On 10 March, the 3 RAR moved forward to capture Hill 326 and 432 overlooking the valley at the base of Maehwasan. The mountain consisted of a number of jagged ridges and its peak rose 1500 ft above the valley floor. The hills were occupied without opposition with the PVA/KPA forces withdrawing on 8 March to an area 5 kilometres to the north.

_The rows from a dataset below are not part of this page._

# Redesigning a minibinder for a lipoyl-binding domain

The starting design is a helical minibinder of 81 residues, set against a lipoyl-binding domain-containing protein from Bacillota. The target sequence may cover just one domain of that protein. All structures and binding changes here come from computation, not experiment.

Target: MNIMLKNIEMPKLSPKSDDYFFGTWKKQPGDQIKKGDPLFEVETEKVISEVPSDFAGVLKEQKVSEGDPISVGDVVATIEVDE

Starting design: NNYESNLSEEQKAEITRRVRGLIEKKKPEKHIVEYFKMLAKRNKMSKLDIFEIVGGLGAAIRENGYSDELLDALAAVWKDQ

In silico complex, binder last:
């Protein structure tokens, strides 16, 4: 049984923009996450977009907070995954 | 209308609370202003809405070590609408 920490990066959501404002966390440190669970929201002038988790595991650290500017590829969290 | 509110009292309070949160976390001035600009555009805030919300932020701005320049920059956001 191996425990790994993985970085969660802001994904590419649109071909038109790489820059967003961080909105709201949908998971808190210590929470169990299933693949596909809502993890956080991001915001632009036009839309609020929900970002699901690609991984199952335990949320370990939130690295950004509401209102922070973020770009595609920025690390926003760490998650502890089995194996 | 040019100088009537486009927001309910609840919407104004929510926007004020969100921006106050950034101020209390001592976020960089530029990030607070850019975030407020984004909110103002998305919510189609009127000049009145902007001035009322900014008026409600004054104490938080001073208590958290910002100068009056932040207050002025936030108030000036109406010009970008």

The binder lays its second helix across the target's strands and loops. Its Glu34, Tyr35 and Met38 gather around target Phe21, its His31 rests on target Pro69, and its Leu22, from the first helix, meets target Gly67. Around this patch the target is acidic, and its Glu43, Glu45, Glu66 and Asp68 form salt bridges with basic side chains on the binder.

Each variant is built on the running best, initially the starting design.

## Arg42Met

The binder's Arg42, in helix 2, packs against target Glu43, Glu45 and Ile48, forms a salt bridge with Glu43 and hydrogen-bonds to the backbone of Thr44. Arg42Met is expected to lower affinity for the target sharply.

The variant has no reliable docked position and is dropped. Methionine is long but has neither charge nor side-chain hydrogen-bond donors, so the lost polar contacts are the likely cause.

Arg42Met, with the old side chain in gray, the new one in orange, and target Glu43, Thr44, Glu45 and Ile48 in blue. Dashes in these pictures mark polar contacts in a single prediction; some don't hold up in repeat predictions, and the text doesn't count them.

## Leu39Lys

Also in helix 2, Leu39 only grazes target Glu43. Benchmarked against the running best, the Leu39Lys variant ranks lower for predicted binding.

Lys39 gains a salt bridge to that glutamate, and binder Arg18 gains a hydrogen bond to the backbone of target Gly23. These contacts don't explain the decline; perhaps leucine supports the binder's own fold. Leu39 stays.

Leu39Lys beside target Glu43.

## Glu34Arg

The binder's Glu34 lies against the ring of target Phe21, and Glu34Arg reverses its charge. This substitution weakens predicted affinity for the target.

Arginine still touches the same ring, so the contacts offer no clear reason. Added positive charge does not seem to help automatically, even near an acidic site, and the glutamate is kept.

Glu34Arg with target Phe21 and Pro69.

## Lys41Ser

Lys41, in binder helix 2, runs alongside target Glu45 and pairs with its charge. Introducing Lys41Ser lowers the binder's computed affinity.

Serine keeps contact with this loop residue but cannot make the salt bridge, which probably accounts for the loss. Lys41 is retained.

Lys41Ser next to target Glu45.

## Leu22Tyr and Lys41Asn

===Hills 703, 752 and 642===
The 27th British Commonwealth Brigade began simultaneous attacks against Hill 703, Hill 752 and Hill 642. The 1st Argylls had to capture of Hill 752, 3 RAR Hill 703 and 2nd PPCLI Hill 642. At 09:00, the 1st Argylls secured the foothills that dominated the immediate area of the valley and the 1st Middlesex captured Hill 353 without opposition. While forming up for the attack 3 RAR headquarters received light mortar fire from the right flank without suffering any casualties. As A Company and C Company 3 RAR moved towards Hill 435 across the valley floor, A Company came under heavy fire from the village of Chisan to the right. The Republic of Korea Army (ROK) 6th Infantry Division had failed to attack as ordered with the result that the right flank of the brigade was exposed. 2 Platoon from A Company assaulted the village of Chisan, killing 30 PVA/KPA soldiers, before heavy mortar and machine gun fire forced the platoon to withdraw. A Company suffered two killed and seven wounded.

C Company 3 RAR had continued towards its objectives and by 15:00 was pinned down just below the ridge of Hill 703 and remained in the position throughout the night. The 2nd PPCLI and 1st Argylls were able to secure Hill 642 and Hill 752 without opposition. With the ROK 6th Division still not having moved forward, C Company, 1st Middlesex protected 3 RAR's right flank.

On 12 March, C Company had moved onto the crest and advanced to Hill 703 at 06:30. B Company and D Company 3 RAR, moved up to consolidate Hill 703, which had been abandoned hurriedly during the night. The US 7th Marine Regiment moved forward and secured the right flank of the 27th British Commonwealth Brigade.

==Aftermath==
From 13 March, the 27th British Commonwealth Brigade was relieved by the US 5th Cavalry Regiment and moved to the reserve area at the harbour near Chipyong-ni. The Australians had suffered 14 killed and 39 wounded.